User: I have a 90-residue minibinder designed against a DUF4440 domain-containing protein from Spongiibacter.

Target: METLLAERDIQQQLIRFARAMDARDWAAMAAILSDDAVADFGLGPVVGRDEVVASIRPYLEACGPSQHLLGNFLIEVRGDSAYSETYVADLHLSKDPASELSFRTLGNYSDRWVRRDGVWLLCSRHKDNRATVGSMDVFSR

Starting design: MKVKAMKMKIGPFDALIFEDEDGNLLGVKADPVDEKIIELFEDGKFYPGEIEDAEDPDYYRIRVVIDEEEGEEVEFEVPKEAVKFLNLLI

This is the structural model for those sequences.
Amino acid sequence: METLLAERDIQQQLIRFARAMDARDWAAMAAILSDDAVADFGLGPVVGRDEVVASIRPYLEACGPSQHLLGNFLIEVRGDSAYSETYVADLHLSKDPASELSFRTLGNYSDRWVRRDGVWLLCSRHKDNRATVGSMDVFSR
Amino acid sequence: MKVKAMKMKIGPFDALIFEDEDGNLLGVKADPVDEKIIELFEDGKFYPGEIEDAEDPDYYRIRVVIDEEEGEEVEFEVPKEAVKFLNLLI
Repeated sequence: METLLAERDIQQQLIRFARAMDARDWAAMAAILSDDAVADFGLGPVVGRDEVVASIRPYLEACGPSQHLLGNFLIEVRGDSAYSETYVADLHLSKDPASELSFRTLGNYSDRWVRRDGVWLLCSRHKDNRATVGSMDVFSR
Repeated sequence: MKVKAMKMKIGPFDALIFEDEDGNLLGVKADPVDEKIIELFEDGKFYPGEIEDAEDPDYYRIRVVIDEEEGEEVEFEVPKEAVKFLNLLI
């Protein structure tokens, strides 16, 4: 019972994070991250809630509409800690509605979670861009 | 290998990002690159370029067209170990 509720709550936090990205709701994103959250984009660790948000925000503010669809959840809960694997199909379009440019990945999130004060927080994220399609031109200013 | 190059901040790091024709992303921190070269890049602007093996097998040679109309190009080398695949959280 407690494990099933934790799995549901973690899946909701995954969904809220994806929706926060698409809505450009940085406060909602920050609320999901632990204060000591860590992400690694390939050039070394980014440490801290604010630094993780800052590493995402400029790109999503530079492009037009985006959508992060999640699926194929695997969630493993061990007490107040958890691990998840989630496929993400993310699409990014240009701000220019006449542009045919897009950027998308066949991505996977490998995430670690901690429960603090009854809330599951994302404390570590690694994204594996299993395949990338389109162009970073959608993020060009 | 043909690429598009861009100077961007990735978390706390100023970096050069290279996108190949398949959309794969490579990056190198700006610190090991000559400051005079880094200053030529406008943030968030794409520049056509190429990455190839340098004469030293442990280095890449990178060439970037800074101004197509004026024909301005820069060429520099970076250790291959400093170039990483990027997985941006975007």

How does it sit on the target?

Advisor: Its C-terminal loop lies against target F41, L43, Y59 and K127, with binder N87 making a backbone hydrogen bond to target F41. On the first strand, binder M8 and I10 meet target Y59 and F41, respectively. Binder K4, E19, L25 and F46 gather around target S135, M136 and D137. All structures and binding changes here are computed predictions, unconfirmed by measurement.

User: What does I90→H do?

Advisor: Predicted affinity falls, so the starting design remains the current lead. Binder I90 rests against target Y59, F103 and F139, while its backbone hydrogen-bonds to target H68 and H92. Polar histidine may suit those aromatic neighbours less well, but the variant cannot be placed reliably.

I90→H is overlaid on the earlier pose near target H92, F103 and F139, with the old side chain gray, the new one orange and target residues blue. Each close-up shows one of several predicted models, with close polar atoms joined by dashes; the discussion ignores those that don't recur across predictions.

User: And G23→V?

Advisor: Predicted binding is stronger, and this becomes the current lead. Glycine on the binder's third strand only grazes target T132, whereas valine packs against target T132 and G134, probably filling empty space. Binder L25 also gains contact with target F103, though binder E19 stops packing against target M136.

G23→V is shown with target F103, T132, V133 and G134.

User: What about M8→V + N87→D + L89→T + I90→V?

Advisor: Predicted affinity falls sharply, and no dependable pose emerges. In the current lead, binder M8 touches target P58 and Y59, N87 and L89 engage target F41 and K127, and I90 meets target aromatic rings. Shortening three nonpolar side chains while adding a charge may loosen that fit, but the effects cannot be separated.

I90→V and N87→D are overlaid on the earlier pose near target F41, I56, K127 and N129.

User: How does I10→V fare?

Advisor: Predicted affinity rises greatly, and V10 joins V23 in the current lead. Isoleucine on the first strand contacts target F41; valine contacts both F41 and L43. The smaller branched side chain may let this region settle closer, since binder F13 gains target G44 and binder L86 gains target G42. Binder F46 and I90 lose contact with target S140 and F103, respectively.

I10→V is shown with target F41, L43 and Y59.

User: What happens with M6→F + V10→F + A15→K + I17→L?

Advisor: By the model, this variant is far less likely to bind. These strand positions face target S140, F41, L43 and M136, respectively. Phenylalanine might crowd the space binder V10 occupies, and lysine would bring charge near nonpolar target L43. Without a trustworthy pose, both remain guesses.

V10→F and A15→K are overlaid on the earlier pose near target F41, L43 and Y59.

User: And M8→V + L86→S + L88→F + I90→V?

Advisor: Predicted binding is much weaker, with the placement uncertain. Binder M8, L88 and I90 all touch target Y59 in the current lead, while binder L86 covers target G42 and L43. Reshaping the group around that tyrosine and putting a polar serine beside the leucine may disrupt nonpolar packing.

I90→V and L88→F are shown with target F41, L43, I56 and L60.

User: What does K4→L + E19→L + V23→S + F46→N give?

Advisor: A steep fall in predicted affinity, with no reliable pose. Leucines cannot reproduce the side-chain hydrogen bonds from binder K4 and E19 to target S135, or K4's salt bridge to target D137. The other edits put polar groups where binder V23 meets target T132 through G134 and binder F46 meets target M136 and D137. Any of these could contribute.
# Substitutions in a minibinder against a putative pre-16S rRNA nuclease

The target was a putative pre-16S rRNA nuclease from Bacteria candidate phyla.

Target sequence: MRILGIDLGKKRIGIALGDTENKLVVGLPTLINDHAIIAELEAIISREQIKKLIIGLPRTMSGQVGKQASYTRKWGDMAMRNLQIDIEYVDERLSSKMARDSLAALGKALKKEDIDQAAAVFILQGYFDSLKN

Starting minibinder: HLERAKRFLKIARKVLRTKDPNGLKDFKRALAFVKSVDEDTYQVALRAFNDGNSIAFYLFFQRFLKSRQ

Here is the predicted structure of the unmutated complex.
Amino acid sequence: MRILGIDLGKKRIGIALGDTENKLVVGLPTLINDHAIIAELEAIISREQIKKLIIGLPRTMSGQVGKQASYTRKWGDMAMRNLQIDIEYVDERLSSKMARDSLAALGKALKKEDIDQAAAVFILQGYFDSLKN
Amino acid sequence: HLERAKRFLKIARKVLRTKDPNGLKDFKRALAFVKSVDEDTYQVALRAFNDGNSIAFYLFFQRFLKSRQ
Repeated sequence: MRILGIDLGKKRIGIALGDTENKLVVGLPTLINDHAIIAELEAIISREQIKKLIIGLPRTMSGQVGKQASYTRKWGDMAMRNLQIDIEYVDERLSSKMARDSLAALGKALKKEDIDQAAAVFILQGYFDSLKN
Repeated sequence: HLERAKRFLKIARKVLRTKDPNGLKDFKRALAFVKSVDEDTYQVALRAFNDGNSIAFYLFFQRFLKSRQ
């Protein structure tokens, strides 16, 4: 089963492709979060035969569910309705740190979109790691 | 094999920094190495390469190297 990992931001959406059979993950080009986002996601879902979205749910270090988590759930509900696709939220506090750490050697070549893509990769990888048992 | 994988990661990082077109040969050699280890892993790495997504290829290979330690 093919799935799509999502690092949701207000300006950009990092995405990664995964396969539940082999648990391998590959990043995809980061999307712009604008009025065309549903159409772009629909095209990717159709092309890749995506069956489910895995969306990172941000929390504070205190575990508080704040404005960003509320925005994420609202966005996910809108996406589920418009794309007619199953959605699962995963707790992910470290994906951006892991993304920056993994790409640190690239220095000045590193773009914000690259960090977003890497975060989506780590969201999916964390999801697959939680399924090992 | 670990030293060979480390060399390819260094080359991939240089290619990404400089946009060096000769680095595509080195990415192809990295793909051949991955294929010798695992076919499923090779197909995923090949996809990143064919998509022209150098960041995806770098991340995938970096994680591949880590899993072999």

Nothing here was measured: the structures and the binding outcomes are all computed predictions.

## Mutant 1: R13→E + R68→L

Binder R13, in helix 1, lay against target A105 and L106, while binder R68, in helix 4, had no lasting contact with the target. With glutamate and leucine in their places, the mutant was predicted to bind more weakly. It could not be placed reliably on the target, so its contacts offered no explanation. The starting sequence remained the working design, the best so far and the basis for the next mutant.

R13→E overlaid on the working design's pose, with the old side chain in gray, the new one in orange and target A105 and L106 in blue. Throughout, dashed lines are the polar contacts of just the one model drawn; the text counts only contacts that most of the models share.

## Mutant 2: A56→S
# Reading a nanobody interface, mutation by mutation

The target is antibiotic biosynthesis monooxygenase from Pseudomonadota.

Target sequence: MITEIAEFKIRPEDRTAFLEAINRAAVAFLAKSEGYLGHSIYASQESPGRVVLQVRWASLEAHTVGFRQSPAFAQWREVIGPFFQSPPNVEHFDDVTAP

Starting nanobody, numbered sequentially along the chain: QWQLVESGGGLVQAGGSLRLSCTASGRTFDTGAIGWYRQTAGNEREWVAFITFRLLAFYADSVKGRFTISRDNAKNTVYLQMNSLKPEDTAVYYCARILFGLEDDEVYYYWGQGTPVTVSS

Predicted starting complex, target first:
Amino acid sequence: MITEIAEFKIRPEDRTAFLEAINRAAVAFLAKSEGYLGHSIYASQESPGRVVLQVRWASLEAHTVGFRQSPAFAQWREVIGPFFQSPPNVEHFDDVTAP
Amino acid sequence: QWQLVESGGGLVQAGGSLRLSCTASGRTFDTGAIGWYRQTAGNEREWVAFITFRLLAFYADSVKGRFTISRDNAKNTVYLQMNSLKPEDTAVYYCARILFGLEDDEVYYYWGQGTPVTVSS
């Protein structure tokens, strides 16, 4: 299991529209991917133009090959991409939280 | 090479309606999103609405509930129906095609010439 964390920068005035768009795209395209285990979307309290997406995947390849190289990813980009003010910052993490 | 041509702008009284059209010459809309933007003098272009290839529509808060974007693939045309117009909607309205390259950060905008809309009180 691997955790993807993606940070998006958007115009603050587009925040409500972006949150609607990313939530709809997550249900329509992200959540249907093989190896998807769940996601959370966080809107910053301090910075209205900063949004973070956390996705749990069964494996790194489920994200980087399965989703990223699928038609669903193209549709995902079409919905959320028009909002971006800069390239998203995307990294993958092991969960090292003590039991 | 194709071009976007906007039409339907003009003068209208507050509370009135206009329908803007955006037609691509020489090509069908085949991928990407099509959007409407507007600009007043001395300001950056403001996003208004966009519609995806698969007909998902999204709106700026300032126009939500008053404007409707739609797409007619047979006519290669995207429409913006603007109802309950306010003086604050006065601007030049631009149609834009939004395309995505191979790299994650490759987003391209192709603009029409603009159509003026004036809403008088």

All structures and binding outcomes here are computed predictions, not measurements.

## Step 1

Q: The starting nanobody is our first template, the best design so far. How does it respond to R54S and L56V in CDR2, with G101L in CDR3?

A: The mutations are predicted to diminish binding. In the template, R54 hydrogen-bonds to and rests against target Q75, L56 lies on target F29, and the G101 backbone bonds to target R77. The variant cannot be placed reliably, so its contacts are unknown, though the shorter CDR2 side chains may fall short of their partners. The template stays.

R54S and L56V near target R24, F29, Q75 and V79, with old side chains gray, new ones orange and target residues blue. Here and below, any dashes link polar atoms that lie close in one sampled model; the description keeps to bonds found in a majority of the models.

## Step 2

....................

◆ Exercise requirements: Return only the lines between the one holding "I90→H is overlaid" and the one holding "User: How does I10→V fare?", inclusive, exactly as they appear above.

◆ Output for this task:
I90→H is overlaid on the earlier pose near target H92, F103 and F139, with the old side chain gray, the new one orange and target residues blue. Each close-up shows one of several predicted models, with close polar atoms joined by dashes; the discussion ignores those that don't recur across predictions.

User: And G23→V?

Advisor: Predicted binding is stronger, and this becomes the current lead. Glycine on the binder's third strand only grazes target T132, whereas valine packs against target T132 and G134, probably filling empty space. Binder L25 also gains contact with target F103, though binder E19 stops packing against target M136.

G23→V is shown with target F103, T132, V133 and G134.

User: What about M8→V + N87→D + L89→T + I90→V?

Advisor: Predicted affinity falls sharply, and no dependable pose emerges. In the current lead, binder M8 touches target P58 and Y59, N87 and L89 engage target F41 and K127, and I90 meets target aromatic rings. Shortening three nonpolar side chains while adding a charge may loosen that fit, but the effects cannot be separated.

I90→V and N87→D are overlaid on the earlier pose near target F41, I56, K127 and N129.

User: How does I10→V fare?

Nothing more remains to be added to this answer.